Prison officials said Cash was found in his cell shortly after 6 a.m., reportedly in respiratory distress from an apparent physical altercation. Staff at the facility initiated life-saving procedures until emergency medical personnel could arrive.

Cash was transported to Hendricks Regional Health in Danville and later transferred to Methodist Hospital, where he was pronounced dead by the Marion County coroner at 1:13 p.m.

"We have word of some sort of head injury ... blunt-force trauma to the head," Plainfield Correctional Facility public information officer Ray Kinison told the Banner Graphic. "At this time we don't know what all his injuries were."

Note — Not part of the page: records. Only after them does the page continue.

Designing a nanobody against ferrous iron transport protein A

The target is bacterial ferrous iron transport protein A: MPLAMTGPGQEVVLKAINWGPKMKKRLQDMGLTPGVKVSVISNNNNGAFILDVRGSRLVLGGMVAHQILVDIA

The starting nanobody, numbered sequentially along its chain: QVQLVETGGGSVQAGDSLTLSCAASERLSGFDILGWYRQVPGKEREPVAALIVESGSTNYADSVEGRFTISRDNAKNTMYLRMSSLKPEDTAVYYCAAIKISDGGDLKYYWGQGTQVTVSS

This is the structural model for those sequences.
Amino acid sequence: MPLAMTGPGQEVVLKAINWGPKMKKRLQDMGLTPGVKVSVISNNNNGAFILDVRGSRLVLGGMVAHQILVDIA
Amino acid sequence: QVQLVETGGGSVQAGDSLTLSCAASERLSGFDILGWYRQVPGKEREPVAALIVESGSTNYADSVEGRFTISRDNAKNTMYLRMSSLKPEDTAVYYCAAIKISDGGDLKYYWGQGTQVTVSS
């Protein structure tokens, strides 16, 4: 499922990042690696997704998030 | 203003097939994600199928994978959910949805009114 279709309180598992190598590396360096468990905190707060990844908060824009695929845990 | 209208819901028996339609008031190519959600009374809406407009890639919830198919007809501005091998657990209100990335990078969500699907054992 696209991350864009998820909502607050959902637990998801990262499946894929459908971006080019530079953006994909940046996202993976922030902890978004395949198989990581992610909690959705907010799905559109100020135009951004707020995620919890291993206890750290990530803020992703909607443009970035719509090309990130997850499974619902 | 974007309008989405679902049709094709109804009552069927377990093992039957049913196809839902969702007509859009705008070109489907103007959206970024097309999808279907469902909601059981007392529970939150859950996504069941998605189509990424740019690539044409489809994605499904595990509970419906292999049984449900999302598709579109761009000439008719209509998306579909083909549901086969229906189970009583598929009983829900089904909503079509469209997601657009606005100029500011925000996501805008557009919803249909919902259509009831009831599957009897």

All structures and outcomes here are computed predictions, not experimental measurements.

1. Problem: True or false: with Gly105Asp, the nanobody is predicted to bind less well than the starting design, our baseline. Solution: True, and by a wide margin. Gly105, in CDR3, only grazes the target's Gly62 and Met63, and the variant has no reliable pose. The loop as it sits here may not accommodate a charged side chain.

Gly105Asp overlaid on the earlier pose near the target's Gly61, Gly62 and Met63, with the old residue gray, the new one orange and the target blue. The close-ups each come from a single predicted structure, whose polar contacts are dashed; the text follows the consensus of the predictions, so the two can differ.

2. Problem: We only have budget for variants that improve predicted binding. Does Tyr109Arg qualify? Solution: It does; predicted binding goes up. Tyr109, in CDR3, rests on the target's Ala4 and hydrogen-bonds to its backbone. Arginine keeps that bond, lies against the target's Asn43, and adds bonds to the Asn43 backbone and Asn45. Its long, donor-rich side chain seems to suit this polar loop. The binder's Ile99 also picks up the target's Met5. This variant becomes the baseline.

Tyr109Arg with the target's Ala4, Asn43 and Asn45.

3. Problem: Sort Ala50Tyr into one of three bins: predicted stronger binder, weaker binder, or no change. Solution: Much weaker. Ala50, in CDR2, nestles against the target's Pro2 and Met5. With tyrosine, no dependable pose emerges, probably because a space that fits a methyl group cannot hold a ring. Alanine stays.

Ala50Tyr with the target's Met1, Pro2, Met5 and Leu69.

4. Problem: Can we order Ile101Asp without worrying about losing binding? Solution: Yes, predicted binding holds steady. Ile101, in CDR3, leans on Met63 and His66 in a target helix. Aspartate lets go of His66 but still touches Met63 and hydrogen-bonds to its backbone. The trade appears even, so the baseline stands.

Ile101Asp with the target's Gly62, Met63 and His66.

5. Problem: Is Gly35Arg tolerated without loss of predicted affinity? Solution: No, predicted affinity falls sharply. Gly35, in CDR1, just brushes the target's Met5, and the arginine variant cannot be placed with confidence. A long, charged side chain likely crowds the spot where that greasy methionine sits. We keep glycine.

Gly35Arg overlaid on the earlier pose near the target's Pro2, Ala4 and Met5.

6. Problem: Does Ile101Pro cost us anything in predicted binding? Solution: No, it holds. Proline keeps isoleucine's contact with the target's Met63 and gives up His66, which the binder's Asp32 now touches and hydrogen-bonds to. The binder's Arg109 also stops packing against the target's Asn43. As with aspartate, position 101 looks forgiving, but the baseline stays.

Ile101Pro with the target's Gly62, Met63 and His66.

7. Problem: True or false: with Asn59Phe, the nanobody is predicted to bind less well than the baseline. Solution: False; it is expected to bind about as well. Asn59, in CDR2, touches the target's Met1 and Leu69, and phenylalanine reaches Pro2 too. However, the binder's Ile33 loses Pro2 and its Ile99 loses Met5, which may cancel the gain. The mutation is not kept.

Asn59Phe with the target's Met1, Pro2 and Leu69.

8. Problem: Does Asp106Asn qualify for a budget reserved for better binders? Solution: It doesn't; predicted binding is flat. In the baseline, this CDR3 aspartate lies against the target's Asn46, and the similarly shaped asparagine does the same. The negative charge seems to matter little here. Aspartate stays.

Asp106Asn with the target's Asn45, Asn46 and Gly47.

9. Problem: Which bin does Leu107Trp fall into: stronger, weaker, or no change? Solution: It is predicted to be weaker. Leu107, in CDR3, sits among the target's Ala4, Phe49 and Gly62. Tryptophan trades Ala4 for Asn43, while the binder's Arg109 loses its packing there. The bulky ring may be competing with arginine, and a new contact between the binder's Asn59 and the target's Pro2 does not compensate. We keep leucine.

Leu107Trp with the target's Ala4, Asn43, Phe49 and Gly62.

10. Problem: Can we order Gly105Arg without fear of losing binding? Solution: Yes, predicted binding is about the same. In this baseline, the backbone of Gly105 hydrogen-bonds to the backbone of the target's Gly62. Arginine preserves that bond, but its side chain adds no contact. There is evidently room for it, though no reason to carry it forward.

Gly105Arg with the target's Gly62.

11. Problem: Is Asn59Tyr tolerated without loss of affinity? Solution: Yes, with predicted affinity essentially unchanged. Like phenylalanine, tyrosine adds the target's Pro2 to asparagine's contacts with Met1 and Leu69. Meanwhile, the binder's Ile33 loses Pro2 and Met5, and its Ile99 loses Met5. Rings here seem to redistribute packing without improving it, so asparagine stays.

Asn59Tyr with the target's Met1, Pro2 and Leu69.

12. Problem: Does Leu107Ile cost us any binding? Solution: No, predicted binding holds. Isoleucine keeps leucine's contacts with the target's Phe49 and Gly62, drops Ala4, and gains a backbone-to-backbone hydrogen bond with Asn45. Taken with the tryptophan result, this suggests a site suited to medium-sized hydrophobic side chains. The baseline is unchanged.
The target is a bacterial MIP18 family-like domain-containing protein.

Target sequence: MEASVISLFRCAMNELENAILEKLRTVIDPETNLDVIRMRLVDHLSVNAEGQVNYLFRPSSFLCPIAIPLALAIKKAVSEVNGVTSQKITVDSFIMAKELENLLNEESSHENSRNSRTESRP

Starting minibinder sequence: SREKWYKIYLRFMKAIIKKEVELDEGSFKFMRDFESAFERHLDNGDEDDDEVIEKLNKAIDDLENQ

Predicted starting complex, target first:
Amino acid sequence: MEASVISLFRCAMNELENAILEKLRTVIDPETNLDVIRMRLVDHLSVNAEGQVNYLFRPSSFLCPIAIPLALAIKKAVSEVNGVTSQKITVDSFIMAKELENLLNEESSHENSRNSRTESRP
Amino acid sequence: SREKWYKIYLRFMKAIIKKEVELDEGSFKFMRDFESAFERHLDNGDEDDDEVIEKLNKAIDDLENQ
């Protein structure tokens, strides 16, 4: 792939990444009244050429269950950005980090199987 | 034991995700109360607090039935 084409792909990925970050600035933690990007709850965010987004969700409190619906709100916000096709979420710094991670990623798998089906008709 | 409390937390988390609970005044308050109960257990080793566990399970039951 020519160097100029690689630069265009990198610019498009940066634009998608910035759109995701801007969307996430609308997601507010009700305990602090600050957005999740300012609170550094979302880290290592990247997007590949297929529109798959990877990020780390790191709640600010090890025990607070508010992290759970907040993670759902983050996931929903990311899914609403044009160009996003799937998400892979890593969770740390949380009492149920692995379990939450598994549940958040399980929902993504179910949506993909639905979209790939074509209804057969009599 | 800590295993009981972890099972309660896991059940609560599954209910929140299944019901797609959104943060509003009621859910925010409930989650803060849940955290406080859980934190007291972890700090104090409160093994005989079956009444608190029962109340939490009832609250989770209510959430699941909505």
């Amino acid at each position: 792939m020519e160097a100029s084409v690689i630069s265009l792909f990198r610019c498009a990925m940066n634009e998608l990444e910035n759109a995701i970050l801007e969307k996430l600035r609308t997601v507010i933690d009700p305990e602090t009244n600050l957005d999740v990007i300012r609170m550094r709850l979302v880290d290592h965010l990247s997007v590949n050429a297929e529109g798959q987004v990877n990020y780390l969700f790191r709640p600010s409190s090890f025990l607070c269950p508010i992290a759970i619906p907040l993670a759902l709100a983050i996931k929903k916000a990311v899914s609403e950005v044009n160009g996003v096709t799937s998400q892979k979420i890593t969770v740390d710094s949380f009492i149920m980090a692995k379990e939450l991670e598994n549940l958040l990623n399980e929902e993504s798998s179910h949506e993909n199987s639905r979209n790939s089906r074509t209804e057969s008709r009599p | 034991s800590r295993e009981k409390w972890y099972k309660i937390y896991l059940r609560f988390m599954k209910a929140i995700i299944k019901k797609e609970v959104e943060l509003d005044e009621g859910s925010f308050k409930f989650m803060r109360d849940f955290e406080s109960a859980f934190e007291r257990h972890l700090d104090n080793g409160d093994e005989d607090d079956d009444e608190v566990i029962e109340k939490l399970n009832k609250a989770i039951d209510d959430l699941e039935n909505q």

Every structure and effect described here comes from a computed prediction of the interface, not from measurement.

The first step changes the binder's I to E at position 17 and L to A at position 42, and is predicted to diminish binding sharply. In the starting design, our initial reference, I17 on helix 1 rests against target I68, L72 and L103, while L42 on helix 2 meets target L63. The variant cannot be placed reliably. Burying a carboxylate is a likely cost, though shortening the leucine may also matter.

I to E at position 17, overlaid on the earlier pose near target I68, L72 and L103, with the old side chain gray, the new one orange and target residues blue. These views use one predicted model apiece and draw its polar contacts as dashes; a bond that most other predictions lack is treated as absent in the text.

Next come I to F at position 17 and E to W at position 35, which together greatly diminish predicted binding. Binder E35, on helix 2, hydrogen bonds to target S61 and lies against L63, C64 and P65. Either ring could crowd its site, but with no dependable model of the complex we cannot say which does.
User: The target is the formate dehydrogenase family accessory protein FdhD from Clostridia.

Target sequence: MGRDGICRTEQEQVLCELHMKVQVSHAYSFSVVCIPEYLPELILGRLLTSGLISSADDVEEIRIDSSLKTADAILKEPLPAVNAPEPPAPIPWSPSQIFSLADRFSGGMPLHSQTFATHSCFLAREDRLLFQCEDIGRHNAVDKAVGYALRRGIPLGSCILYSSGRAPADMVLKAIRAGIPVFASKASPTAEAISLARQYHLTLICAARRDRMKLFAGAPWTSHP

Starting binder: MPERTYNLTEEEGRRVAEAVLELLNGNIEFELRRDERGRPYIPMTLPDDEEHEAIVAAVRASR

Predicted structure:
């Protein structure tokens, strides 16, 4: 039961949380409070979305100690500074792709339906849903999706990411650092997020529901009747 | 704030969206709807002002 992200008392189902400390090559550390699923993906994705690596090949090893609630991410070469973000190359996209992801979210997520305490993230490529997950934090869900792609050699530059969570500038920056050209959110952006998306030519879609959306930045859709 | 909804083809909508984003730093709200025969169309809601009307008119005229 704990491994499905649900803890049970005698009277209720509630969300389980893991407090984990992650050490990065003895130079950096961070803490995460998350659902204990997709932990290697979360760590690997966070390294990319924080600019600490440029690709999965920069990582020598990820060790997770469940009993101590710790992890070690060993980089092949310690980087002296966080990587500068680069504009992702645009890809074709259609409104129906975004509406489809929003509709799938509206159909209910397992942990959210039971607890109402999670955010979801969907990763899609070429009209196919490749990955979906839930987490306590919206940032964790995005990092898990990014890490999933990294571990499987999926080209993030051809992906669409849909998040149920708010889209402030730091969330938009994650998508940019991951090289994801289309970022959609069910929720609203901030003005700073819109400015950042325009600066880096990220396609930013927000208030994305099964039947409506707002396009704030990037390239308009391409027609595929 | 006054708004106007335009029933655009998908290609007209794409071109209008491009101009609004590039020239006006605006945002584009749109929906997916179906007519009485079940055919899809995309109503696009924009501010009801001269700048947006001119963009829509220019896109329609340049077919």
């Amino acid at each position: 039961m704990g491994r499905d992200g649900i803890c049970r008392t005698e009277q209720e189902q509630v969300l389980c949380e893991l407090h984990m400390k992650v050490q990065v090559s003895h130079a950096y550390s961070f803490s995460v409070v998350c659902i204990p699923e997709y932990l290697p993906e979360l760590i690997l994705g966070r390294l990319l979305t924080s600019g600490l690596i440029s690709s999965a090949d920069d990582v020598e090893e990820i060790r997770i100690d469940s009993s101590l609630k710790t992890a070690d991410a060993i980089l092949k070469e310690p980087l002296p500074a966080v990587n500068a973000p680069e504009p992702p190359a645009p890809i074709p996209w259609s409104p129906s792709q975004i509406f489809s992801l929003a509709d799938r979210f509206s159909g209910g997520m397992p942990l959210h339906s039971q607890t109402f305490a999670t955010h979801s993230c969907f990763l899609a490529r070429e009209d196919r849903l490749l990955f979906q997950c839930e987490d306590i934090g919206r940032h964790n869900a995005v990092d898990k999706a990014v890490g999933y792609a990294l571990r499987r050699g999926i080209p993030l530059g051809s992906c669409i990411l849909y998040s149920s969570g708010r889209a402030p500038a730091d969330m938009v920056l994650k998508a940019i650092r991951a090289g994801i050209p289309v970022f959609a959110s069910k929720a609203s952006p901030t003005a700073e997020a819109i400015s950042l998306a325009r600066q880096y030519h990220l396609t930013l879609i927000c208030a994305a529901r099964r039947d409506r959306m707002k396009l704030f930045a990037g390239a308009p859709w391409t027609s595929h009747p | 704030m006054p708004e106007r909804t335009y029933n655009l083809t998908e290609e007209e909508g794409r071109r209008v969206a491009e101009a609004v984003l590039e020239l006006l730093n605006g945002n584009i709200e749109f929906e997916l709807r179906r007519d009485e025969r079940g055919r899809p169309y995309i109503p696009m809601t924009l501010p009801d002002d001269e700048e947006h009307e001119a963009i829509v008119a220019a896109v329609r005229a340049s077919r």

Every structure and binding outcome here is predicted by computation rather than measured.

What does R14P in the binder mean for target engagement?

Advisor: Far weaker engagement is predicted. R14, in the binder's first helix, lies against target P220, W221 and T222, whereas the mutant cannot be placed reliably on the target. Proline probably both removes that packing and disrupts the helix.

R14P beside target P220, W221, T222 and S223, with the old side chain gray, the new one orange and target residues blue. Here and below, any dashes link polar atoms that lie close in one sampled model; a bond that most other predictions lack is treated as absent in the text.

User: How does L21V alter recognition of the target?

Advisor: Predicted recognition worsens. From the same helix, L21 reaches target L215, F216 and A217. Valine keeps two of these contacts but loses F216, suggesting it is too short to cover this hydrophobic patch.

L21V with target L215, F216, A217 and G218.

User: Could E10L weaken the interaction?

Authorities have persons of interest being looked at, Kinison also confirmed, stopping short of naming suspects. Likewise, no motive has yet been identified in the case.

Cash had been sentenced out of Putnam County for a 2010 burglary. He carried a projected Department of Correction release date of May 5, 2018.

In July 14, 2010 plea agreement, Cash pleaded guilty to a Class B felony count of burglary and the state dismissed an accompanying felony theft charge.

Putnam Circuit Court Judge Matt Headley sentenced Cash -- who was residing in Bainbridge at the time according to court records -- to 18 years in the Indiana Department of Correction with 12 years executed and six years suspended.

Thursday's potential homicide remains under investigation by the Plainfield facility's Information and Intelligence Office and the Indiana State Police. An autopsy and toxicology testing will be conducted by the Marion County coroner.

Cash was not known to have been involved in any prior physical altercations, Public information officer Kinison said, "nothing violent, nothing out of the ordinary."

Kinison said a violent death "is a very rare occurrence" at the facility, which opened in 1964 as a medium-security unit.

Employed at the Plainfield facility for 10 years, Kinison said no such prior inmate deaths have occurred during that time.

"We are a medical facility, so we have inmates that have passed from natural causes," he noted, "but nothing has occurred of a violent nature for many years."

The Plainfield facility is currently overseen by Supt. Stanley Knight, former head of the Putnamville Correctional Facility.